Performer, scholar and researcher Taiseer Elias, one of the world’s leading soloists in the field of classical Arab music, founded and has headed the Jerusalem Academy of Music and Dance’s Department of Eastern Music, leading the Arab-Jewish Orchestra; he also teaches at Bar-Ilan University. At the Tel Aviv concert, we heard Professor Elias in solo on the oud in improvisations and variations on “The Pretty Maiden”, an Arabic folk melody.  Elegant, virtuosic and succinct, Elias’ poetical playing produced a kaleidoscope of east and west – the song melody richly ornamented, then dovetailed with sections based on western harmonies, including a reflection on the Bach Toccata and Fugue performed prior to the solo. The use of a microphone allowed listeners in the hall to enjoy every filigree detail to the full.

An auspicious item on the program was the world premiere of “Metamorphosis”, a work by Israeli composer Tzvi Avni (b.1927) for oud and 8 hands on two pianos. Professor Avni spoke briefly about the piece’s genesis. When Meir Wiesel approached him in July 2016 with the suggestion of a new work for “Octopus” and oud, Avni had just finished reading Kafka’s novella “The Metamorphosis”, in which Gregor Samsa wakes one morning to find he has turned into a large, monstrous insect. The novella proceeds to deal with Gregor’s attempt to deal with the situation and to his family’s attitude to the repulsive creature he has become. Avni makes no effort to write the story into the work, but has taken from it the theme of coping, of finding solutions to a given situation, such as living in Israeli society, where east and west meet. Avni’s opening gesture in “Metamorphosis” takes the form of an imposing and uncompromising piano cluster. Then, in writing that is both pleasing and appropriate for the instrument, we hear the oud in its own musical agenda. Dialogue between pianos and oud oscillates between the docile and the conflicted. Following a long, engaging oud solo, the pianos enter once more, accompanying the oud in velvety textures, the strumming of piano strings at one moment meeting the oriental plucked instrument in a spacy, otherworldly effect. In this new work, Tzvi Avni has met and juxtaposed the most unlikely of instrumental combinations, coupling them on an intensely human level in a musical language of the senses, in a piece bristling with interest and with timbral appeal.
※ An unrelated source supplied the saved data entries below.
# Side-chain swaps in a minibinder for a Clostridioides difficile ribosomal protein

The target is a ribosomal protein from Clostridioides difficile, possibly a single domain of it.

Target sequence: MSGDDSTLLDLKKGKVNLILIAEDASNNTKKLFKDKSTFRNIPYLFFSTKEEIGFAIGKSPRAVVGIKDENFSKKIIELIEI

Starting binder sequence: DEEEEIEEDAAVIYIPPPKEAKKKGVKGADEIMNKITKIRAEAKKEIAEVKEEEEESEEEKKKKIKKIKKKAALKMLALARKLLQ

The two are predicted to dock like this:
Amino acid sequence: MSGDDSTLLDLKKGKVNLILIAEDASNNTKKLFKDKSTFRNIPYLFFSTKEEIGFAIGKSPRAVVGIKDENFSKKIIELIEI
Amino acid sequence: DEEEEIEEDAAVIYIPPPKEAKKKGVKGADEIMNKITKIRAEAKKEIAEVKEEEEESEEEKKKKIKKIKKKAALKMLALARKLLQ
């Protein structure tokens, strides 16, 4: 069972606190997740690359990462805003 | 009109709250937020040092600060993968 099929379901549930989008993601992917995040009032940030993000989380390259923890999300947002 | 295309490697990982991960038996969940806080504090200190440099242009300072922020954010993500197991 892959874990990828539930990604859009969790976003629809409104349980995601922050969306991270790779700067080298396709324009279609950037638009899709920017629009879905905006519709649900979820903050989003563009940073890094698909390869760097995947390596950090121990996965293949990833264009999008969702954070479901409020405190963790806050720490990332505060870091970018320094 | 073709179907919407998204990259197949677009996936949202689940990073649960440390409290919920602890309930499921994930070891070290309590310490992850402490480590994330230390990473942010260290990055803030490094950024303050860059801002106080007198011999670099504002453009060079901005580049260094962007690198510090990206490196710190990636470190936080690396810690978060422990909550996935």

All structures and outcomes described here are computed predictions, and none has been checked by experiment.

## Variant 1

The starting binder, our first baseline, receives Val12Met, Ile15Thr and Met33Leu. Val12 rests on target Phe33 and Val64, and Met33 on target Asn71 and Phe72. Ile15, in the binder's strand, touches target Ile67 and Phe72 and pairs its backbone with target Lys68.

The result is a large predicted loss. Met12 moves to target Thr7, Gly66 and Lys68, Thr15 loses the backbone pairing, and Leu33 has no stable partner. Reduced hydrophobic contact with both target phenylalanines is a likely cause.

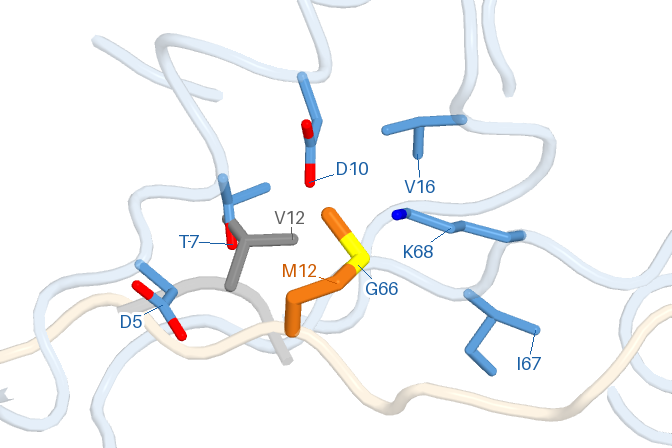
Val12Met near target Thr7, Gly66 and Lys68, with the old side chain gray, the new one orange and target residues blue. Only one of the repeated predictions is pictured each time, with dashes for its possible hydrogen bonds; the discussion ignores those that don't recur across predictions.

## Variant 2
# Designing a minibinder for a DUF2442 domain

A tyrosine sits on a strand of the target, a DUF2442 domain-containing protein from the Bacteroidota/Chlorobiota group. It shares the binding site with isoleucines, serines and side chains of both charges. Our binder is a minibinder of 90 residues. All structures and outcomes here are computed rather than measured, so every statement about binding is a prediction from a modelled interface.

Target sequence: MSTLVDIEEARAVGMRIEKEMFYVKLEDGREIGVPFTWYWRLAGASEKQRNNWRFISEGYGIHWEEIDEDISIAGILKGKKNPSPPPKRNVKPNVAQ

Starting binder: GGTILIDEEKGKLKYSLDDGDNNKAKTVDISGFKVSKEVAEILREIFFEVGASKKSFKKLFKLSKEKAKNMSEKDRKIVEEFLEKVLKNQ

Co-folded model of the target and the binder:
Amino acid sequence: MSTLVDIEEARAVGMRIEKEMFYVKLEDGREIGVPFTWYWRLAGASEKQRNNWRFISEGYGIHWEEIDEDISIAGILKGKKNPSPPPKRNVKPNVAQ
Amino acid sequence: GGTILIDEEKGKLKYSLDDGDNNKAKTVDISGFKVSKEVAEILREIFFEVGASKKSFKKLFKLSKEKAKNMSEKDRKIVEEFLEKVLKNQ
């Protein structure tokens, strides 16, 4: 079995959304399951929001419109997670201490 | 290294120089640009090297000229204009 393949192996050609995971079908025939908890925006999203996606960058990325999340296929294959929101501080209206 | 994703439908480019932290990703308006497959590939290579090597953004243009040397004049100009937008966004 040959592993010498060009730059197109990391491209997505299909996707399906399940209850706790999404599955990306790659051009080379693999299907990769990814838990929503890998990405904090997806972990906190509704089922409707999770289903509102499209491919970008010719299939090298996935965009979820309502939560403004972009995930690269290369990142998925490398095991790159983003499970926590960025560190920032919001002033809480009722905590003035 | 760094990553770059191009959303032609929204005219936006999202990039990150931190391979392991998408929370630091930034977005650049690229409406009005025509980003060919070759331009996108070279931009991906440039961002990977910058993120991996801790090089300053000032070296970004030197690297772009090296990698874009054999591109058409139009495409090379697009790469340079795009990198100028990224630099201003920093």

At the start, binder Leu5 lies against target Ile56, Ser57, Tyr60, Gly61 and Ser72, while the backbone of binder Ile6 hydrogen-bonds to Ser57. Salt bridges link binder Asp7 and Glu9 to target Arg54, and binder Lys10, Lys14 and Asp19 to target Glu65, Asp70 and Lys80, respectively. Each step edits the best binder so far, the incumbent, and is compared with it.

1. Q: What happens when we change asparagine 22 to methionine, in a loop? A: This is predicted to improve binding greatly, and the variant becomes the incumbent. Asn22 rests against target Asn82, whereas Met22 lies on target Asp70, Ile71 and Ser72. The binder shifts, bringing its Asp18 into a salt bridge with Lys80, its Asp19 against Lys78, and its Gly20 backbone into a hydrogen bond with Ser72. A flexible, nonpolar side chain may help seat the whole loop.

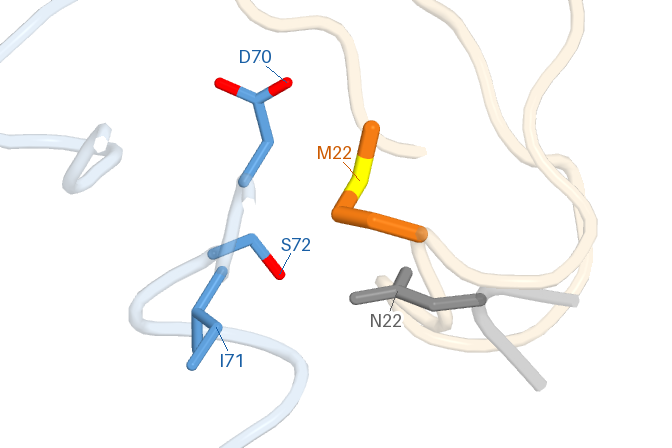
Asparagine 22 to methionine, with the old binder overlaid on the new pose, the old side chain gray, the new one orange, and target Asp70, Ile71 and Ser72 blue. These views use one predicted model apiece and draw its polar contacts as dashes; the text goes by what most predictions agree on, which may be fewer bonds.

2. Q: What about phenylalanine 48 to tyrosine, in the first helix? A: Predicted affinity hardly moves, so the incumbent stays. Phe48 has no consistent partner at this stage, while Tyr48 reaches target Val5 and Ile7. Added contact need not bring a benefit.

The program concluded with Emil Kronke’s 8-hand setting of Franz Liszt’s Hungarian Rhapsody No.9 “Carnival in Pest”. With its blend of folk melodies and virtuosic passages, connected by improvisatory elements, the work evokes the atmosphere of a Budapest carnival from around 1840. Indulging in the constant changes of mood and “scoring”, the pianists gave a dazzling performance of the work’s Hungarian dance melodies, addressing its intimate moments and its elaborate, colourful finale - a challenging tour-de-force. Then for two encores: Aram Khachaturian’s unleashed “Sabre Dance”, well suited to the 8-hand medium, followed by a somewhat sober rendition of Beethoven’s “Turkish March”. “Octopus”, its members spanning a wide range of ages, offers the concert-going public a new, fresh approach to concert repertoire in playing that is both tasteful and most stylish!